Task statement: Every entry should come back exactly as written, minus the pictures.

Source data:

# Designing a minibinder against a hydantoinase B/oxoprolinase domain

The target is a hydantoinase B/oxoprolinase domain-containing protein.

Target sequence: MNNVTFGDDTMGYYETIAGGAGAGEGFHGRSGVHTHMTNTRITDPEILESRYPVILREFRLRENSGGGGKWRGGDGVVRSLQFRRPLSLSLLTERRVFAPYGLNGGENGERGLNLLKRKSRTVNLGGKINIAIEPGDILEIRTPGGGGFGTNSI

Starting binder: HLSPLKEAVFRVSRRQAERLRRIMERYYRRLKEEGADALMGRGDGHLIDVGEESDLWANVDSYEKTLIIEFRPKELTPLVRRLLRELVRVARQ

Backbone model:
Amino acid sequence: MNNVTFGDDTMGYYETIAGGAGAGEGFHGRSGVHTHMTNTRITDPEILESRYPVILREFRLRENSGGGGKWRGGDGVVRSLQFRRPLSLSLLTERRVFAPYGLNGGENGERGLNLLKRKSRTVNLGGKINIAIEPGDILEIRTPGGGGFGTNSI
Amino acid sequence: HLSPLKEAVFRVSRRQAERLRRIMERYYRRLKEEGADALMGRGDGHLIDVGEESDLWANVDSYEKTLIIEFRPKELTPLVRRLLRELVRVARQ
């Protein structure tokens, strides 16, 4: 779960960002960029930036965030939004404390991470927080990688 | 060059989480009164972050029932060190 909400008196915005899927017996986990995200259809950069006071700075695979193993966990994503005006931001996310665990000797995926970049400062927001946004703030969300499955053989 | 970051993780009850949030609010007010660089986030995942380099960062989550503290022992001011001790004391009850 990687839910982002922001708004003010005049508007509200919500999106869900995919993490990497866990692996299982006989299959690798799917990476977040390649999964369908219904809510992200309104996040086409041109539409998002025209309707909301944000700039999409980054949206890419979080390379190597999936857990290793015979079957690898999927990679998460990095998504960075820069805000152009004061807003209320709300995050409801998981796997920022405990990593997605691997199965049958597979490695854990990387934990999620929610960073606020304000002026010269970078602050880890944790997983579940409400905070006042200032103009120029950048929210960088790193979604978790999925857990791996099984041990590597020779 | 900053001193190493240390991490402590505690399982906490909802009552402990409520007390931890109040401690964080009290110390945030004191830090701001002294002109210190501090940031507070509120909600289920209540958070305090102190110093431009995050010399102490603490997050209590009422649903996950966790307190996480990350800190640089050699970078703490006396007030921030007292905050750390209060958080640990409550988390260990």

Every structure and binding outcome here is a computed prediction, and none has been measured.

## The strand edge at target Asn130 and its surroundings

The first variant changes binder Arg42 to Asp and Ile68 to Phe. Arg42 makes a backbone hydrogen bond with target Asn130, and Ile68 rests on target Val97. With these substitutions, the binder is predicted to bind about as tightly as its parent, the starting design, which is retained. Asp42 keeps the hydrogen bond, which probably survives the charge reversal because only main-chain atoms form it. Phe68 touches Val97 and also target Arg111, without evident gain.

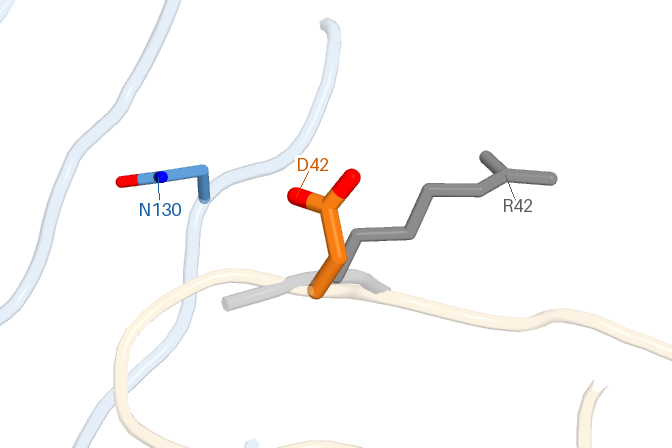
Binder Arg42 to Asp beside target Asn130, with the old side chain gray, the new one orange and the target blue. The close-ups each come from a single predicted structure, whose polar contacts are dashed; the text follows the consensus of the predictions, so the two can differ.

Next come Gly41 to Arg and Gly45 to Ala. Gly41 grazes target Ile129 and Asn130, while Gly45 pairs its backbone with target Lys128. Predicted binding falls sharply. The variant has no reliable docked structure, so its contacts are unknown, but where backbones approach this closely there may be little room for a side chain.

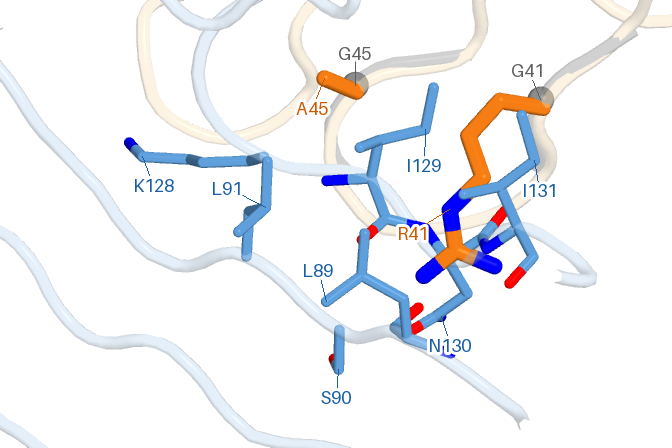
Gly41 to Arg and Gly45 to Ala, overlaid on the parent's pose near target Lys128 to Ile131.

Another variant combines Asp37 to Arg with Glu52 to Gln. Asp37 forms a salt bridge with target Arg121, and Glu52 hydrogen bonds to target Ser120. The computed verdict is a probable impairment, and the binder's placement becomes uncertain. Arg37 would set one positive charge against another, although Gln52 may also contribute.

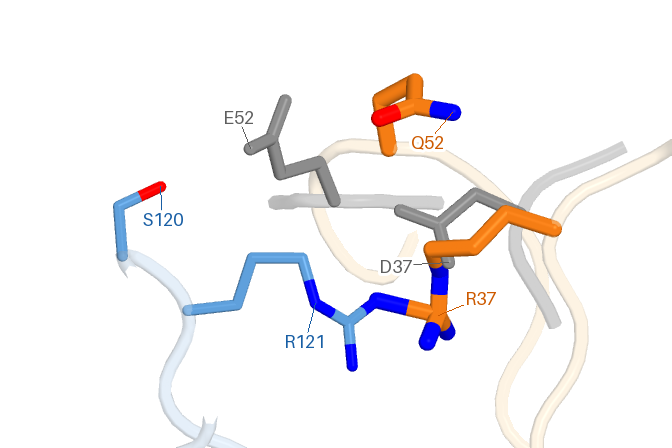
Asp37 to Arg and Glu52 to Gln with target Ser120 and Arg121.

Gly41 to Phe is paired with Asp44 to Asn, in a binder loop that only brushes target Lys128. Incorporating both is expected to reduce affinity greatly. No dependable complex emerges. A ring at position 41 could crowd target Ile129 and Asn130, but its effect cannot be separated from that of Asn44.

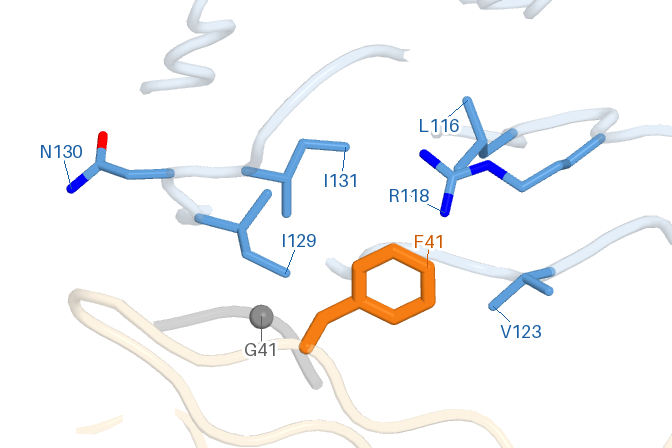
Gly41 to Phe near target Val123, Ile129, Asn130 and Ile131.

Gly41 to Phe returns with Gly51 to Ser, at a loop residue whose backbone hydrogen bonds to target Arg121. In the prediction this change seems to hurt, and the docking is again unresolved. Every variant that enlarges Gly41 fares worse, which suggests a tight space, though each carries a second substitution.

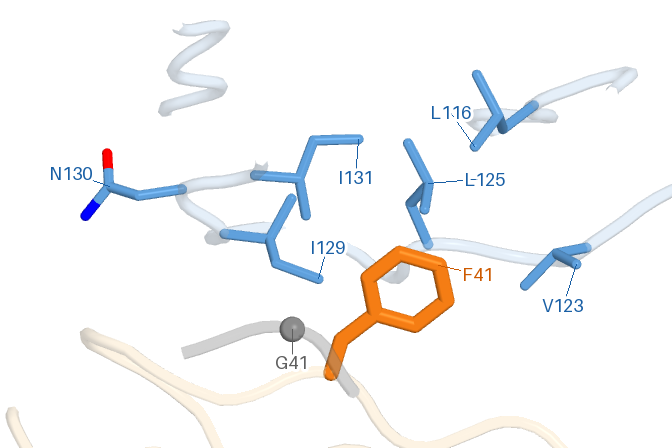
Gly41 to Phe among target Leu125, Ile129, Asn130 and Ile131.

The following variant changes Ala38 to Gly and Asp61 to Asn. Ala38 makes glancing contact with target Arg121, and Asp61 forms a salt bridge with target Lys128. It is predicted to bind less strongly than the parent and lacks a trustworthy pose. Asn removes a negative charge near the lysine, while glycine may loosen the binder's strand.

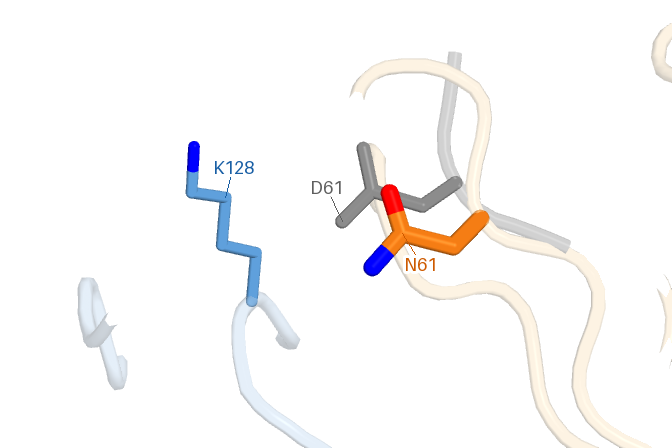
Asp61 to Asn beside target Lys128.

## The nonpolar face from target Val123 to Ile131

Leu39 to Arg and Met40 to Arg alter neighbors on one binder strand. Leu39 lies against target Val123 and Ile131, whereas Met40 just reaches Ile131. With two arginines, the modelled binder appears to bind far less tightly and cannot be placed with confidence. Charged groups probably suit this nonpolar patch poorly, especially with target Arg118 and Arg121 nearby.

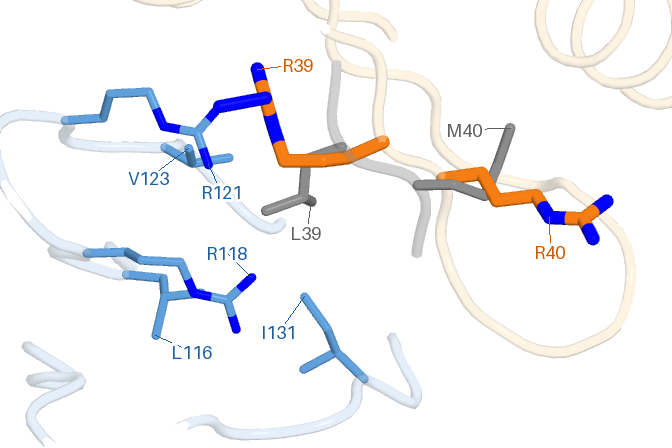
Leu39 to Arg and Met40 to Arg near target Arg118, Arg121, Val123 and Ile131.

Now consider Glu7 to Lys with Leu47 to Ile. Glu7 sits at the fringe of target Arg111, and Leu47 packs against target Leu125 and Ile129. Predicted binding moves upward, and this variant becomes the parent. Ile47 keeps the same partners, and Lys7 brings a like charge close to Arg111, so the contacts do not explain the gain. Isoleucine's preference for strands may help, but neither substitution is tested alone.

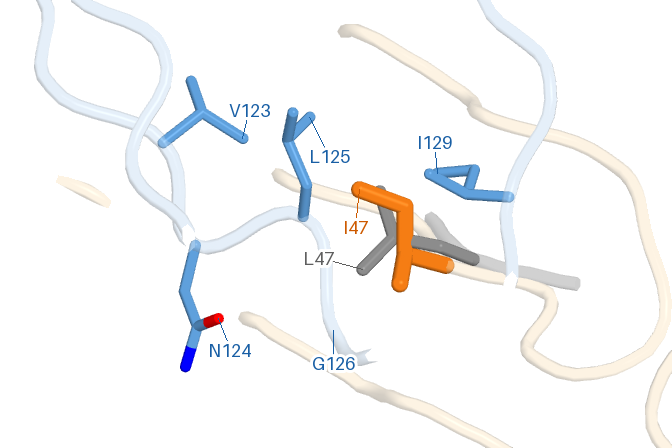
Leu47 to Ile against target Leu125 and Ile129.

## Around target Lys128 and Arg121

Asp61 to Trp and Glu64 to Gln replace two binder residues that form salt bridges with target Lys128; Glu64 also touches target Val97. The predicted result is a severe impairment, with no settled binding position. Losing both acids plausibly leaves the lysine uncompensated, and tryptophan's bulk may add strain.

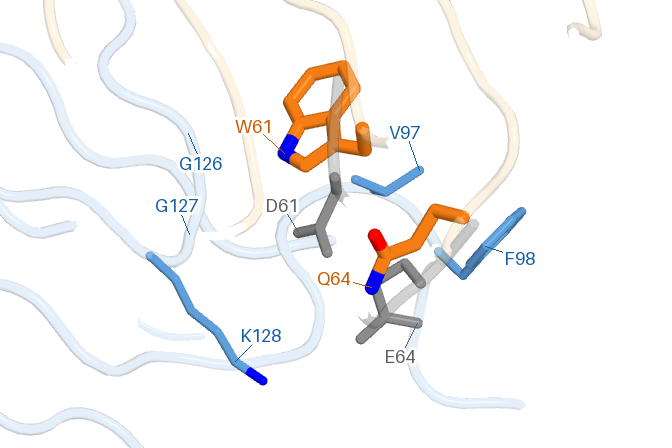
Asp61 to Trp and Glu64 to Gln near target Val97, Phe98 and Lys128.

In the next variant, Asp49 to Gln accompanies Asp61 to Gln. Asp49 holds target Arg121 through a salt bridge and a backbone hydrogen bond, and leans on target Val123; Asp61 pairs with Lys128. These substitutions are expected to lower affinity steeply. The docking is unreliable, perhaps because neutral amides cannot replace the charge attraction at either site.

The completed task:
# Designing a minibinder against a hydantoinase B/oxoprolinase domain

The target is a hydantoinase B/oxoprolinase domain-containing protein.

Target sequence: MNNVTFGDDTMGYYETIAGGAGAGEGFHGRSGVHTHMTNTRITDPEILESRYPVILREFRLRENSGGGGKWRGGDGVVRSLQFRRPLSLSLLTERRVFAPYGLNGGENGERGLNLLKRKSRTVNLGGKINIAIEPGDILEIRTPGGGGFGTNSI

Starting binder: HLSPLKEAVFRVSRRQAERLRRIMERYYRRLKEEGADALMGRGDGHLIDVGEESDLWANVDSYEKTLIIEFRPKELTPLVRRLLRELVRVARQ

Backbone model:
Amino acid sequence: MNNVTFGDDTMGYYETIAGGAGAGEGFHGRSGVHTHMTNTRITDPEILESRYPVILREFRLRENSGGGGKWRGGDGVVRSLQFRRPLSLSLLTERRVFAPYGLNGGENGERGLNLLKRKSRTVNLGGKINIAIEPGDILEIRTPGGGGFGTNSI
Amino acid sequence: HLSPLKEAVFRVSRRQAERLRRIMERYYRRLKEEGADALMGRGDGHLIDVGEESDLWANVDSYEKTLIIEFRPKELTPLVRRLLRELVRVARQ
């Protein structure tokens, strides 16, 4: 779960960002960029930036965030939004404390991470927080990688 | 060059989480009164972050029932060190 909400008196915005899927017996986990995200259809950069006071700075695979193993966990994503005006931001996310665990000797995926970049400062927001946004703030969300499955053989 | 970051993780009850949030609010007010660089986030995942380099960062989550503290022992001011001790004391009850 990687839910982002922001708004003010005049508007509200919500999106869900995919993490990497866990692996299982006989299959690798799917990476977040390649999964369908219904809510992200309104996040086409041109539409998002025209309707909301944000700039999409980054949206890419979080390379190597999936857990290793015979079957690898999927990679998460990095998504960075820069805000152009004061807003209320709300995050409801998981796997920022405990990593997605691997199965049958597979490695854990990387934990999620929610960073606020304000002026010269970078602050880890944790997983579940409400905070006042200032103009120029950048929210960088790193979604978790999925857990791996099984041990590597020779 | 900053001193190493240390991490402590505690399982906490909802009552402990409520007390931890109040401690964080009290110390945030004191830090701001002294002109210190501090940031507070509120909600289920209540958070305090102190110093431009995050010399102490603490997050209590009422649903996950966790307190996480990350800190640089050699970078703490006396007030921030007292905050750390209060958080640990409550988390260990």

Every structure and binding outcome here is a computed prediction, and none has been measured.

## The strand edge at target Asn130 and its surroundings

The first variant changes binder Arg42 to Asp and Ile68 to Phe. Arg42 makes a backbone hydrogen bond with target Asn130, and Ile68 rests on target Val97. With these substitutions, the binder is predicted to bind about as tightly as its parent, the starting design, which is retained. Asp42 keeps the hydrogen bond, which probably survives the charge reversal because only main-chain atoms form it. Phe68 touches Val97 and also target Arg111, without evident gain.

Binder Arg42 to Asp beside target Asn130, with the old side chain gray, the new one orange and the target blue. The close-ups each come from a single predicted structure, whose polar contacts are dashed; the text follows the consensus of the predictions, so the two can differ.

Next come Gly41 to Arg and Gly45 to Ala. Gly41 grazes target Ile129 and Asn130, while Gly45 pairs its backbone with target Lys128. Predicted binding falls sharply. The variant has no reliable docked structure, so its contacts are unknown, but where backbones approach this closely there may be little room for a side chain.

Gly41 to Arg and Gly45 to Ala, overlaid on the parent's pose near target Lys128 to Ile131.

Another variant combines Asp37 to Arg with Glu52 to Gln. Asp37 forms a salt bridge with target Arg121, and Glu52 hydrogen bonds to target Ser120. The computed verdict is a probable impairment, and the binder's placement becomes uncertain. Arg37 would set one positive charge against another, although Gln52 may also contribute.

Asp37 to Arg and Glu52 to Gln with target Ser120 and Arg121.

Gly41 to Phe is paired with Asp44 to Asn, in a binder loop that only brushes target Lys128. Incorporating both is expected to reduce affinity greatly. No dependable complex emerges. A ring at position 41 could crowd target Ile129 and Asn130, but its effect cannot be separated from that of Asn44.

Gly41 to Phe near target Val123, Ile129, Asn130 and Ile131.

Gly41 to Phe returns with Gly51 to Ser, at a loop residue whose backbone hydrogen bonds to target Arg121. In the prediction this change seems to hurt, and the docking is again unresolved. Every variant that enlarges Gly41 fares worse, which suggests a tight space, though each carries a second substitution.

Gly41 to Phe among target Leu125, Ile129, Asn130 and Ile131.

The following variant changes Ala38 to Gly and Asp61 to Asn. Ala38 makes glancing contact with target Arg121, and Asp61 forms a salt bridge with target Lys128. It is predicted to bind less strongly than the parent and lacks a trustworthy pose. Asn removes a negative charge near the lysine, while glycine may loosen the binder's strand.

Asp61 to Asn beside target Lys128.

## The nonpolar face from target Val123 to Ile131

Leu39 to Arg and Met40 to Arg alter neighbors on one binder strand. Leu39 lies against target Val123 and Ile131, whereas Met40 just reaches Ile131. With two arginines, the modelled binder appears to bind far less tightly and cannot be placed with confidence. Charged groups probably suit this nonpolar patch poorly, especially with target Arg118 and Arg121 nearby.

Leu39 to Arg and Met40 to Arg near target Arg118, Arg121, Val123 and Ile131.

Now consider Glu7 to Lys with Leu47 to Ile. Glu7 sits at the fringe of target Arg111, and Leu47 packs against target Leu125 and Ile129. Predicted binding moves upward, and this variant becomes the parent. Ile47 keeps the same partners, and Lys7 brings a like charge close to Arg111, so the contacts do not explain the gain. Isoleucine's preference for strands may help, but neither substitution is tested alone.

Leu47 to Ile against target Leu125 and Ile129.

## Around target Lys128 and Arg121

Asp61 to Trp and Glu64 to Gln replace two binder residues that form salt bridges with target Lys128; Glu64 also touches target Val97. The predicted result is a severe impairment, with no settled binding position. Losing both acids plausibly leaves the lysine uncompensated, and tryptophan's bulk may add strain.

Asp61 to Trp and Glu64 to Gln near target Val97, Phe98 and Lys128.

In the next variant, Asp49 to Gln accompanies Asp61 to Gln. Asp49 holds target Arg121 through a salt bridge and a backbone hydrogen bond, and leans on target Val123; Asp61 pairs with Lys128. These substitutions are expected to lower affinity steeply. The docking is unreliable, perhaps because neutral amides cannot replace the charge attraction at either site.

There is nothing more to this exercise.